(Dataset items)
------------------------------------------------------------------------

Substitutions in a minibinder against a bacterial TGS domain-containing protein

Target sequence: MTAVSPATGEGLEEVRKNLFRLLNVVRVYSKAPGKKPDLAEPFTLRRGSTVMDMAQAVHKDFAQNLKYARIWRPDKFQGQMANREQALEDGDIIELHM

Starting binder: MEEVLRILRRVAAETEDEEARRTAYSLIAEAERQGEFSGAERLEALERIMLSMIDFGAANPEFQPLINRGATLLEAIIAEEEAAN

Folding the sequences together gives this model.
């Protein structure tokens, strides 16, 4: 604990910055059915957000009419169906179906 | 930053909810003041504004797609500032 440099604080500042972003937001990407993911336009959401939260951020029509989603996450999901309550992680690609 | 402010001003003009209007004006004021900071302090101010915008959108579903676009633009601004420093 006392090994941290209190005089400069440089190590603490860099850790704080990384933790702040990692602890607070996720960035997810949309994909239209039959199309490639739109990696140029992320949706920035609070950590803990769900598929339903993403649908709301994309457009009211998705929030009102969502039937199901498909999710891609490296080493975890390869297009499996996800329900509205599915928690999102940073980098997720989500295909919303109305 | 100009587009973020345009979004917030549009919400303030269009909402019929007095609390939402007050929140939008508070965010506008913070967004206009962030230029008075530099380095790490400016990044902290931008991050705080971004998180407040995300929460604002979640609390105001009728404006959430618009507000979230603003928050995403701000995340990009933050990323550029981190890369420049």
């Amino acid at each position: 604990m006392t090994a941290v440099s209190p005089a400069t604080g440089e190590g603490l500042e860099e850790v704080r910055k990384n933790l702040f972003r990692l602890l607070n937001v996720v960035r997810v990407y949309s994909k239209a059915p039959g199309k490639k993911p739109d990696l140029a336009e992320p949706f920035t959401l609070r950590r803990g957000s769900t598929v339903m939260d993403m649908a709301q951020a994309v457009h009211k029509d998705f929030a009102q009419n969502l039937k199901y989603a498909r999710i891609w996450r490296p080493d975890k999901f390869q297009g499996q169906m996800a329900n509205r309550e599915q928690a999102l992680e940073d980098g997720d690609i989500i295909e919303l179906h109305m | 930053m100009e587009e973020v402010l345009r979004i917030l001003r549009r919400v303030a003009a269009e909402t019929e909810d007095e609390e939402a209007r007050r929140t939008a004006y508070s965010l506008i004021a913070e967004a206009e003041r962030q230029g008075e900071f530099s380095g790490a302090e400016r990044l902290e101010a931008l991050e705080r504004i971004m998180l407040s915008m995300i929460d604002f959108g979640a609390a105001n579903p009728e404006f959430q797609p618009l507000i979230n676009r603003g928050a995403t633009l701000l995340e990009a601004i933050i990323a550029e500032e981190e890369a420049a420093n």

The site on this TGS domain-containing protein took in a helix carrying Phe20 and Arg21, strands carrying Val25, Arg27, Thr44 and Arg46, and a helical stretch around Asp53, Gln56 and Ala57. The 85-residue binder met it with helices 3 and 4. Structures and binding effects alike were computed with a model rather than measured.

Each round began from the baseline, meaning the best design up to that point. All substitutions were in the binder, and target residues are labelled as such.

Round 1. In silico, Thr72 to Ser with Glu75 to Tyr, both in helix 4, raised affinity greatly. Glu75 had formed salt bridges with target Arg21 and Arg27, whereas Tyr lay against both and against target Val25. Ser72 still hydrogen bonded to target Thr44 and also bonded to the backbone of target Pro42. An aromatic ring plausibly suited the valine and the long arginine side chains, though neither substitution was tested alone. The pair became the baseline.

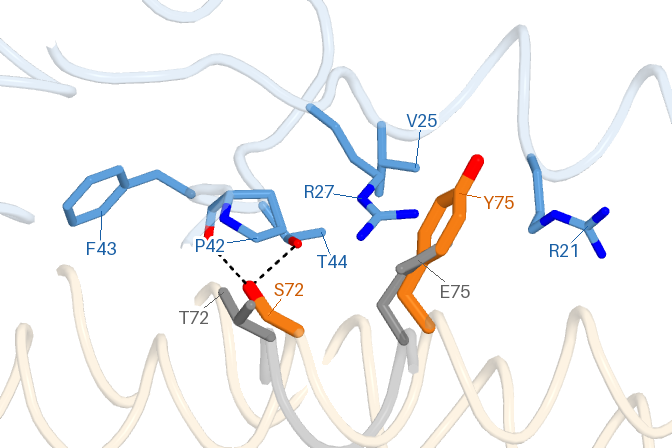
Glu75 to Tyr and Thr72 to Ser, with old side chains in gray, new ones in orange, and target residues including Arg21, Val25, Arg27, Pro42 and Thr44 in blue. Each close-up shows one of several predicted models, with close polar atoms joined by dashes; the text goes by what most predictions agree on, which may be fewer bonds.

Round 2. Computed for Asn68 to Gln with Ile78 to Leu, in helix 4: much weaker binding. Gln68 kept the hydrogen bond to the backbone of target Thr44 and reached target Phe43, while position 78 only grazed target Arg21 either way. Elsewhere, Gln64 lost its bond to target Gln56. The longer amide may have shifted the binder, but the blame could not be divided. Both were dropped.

------------------------------------------------------------------------

> _WHAT TO DO_: Apart from the pictures, repeat every entry exactly.

> _RESPONSE BELOW_:
Substitutions in a minibinder against a bacterial TGS domain-containing protein

Target sequence: MTAVSPATGEGLEEVRKNLFRLLNVVRVYSKAPGKKPDLAEPFTLRRGSTVMDMAQAVHKDFAQNLKYARIWRPDKFQGQMANREQALEDGDIIELHM

Starting binder: MEEVLRILRRVAAETEDEEARRTAYSLIAEAERQGEFSGAERLEALERIMLSMIDFGAANPEFQPLINRGATLLEAIIAEEEAAN

Folding the sequences together gives this model.
């Protein structure tokens, strides 16, 4: 604990910055059915957000009419169906179906 | 930053909810003041504004797609500032 440099604080500042972003937001990407993911336009959401939260951020029509989603996450999901309550992680690609 | 402010001003003009209007004006004021900071302090101010915008959108579903676009633009601004420093 006392090994941290209190005089400069440089190590603490860099850790704080990384933790702040990692602890607070996720960035997810949309994909239209039959199309490639739109990696140029992320949706920035609070950590803990769900598929339903993403649908709301994309457009009211998705929030009102969502039937199901498909999710891609490296080493975890390869297009499996996800329900509205599915928690999102940073980098997720989500295909919303109305 | 100009587009973020345009979004917030549009919400303030269009909402019929007095609390939402007050929140939008508070965010506008913070967004206009962030230029008075530099380095790490400016990044902290931008991050705080971004998180407040995300929460604002979640609390105001009728404006959430618009507000979230603003928050995403701000995340990009933050990323550029981190890369420049």
């Amino acid at each position: 604990m006392t090994a941290v440099s209190p005089a400069t604080g440089e190590g603490l500042e860099e850790v704080r910055k990384n933790l702040f972003r990692l602890l607070n937001v996720v960035r997810v990407y949309s994909k239209a059915p039959g199309k490639k993911p739109d990696l140029a336009e992320p949706f920035t959401l609070r950590r803990g957000s769900t598929v339903m939260d993403m649908a709301q951020a994309v457009h009211k029509d998705f929030a009102q009419n969502l039937k199901y989603a498909r999710i891609w996450r490296p080493d975890k999901f390869q297009g499996q169906m996800a329900n509205r309550e599915q928690a999102l992680e940073d980098g997720d690609i989500i295909e919303l179906h109305m | 930053m100009e587009e973020v402010l345009r979004i917030l001003r549009r919400v303030a003009a269009e909402t019929e909810d007095e609390e939402a209007r007050r929140t939008a004006y508070s965010l506008i004021a913070e967004a206009e003041r962030q230029g008075e900071f530099s380095g790490a302090e400016r990044l902290e101010a931008l991050e705080r504004i971004m998180l407040s915008m995300i929460d604002f959108g979640a609390a105001n579903p009728e404006f959430q797609p618009l507000i979230n676009r603003g928050a995403t633009l701000l995340e990009a601004i933050i990323a550029e500032e981190e890369a420049a420093n």

The site on this TGS domain-containing protein took in a helix carrying Phe20 and Arg21, strands carrying Val25, Arg27, Thr44 and Arg46, and a helical stretch around Asp53, Gln56 and Ala57. The 85-residue binder met it with helices 3 and 4. Structures and binding effects alike were computed with a model rather than measured.

Each round began from the baseline, meaning the best design up to that point. All substitutions were in the binder, and target residues are labelled as such.

Round 1. In silico, Thr72 to Ser with Glu75 to Tyr, both in helix 4, raised affinity greatly. Glu75 had formed salt bridges with target Arg21 and Arg27, whereas Tyr lay against both and against target Val25. Ser72 still hydrogen bonded to target Thr44 and also bonded to the backbone of target Pro42. An aromatic ring plausibly suited the valine and the long arginine side chains, though neither substitution was tested alone. The pair became the baseline.

Glu75 to Tyr and Thr72 to Ser, with old side chains in gray, new ones in orange, and target residues including Arg21, Val25, Arg27, Pro42 and Thr44 in blue. Each close-up shows one of several predicted models, with close polar atoms joined by dashes; the text goes by what most predictions agree on, which may be fewer bonds.

Round 2. Computed for Asn68 to Gln with Ile78 to Leu, in helix 4: much weaker binding. Gln68 kept the hydrogen bond to the backbone of target Thr44 and reached target Phe43, while position 78 only grazed target Arg21 either way. Elsewhere, Gln64 lost its bond to target Gln56. The longer amide may have shifted the binder, but the blame could not be divided. Both were dropped.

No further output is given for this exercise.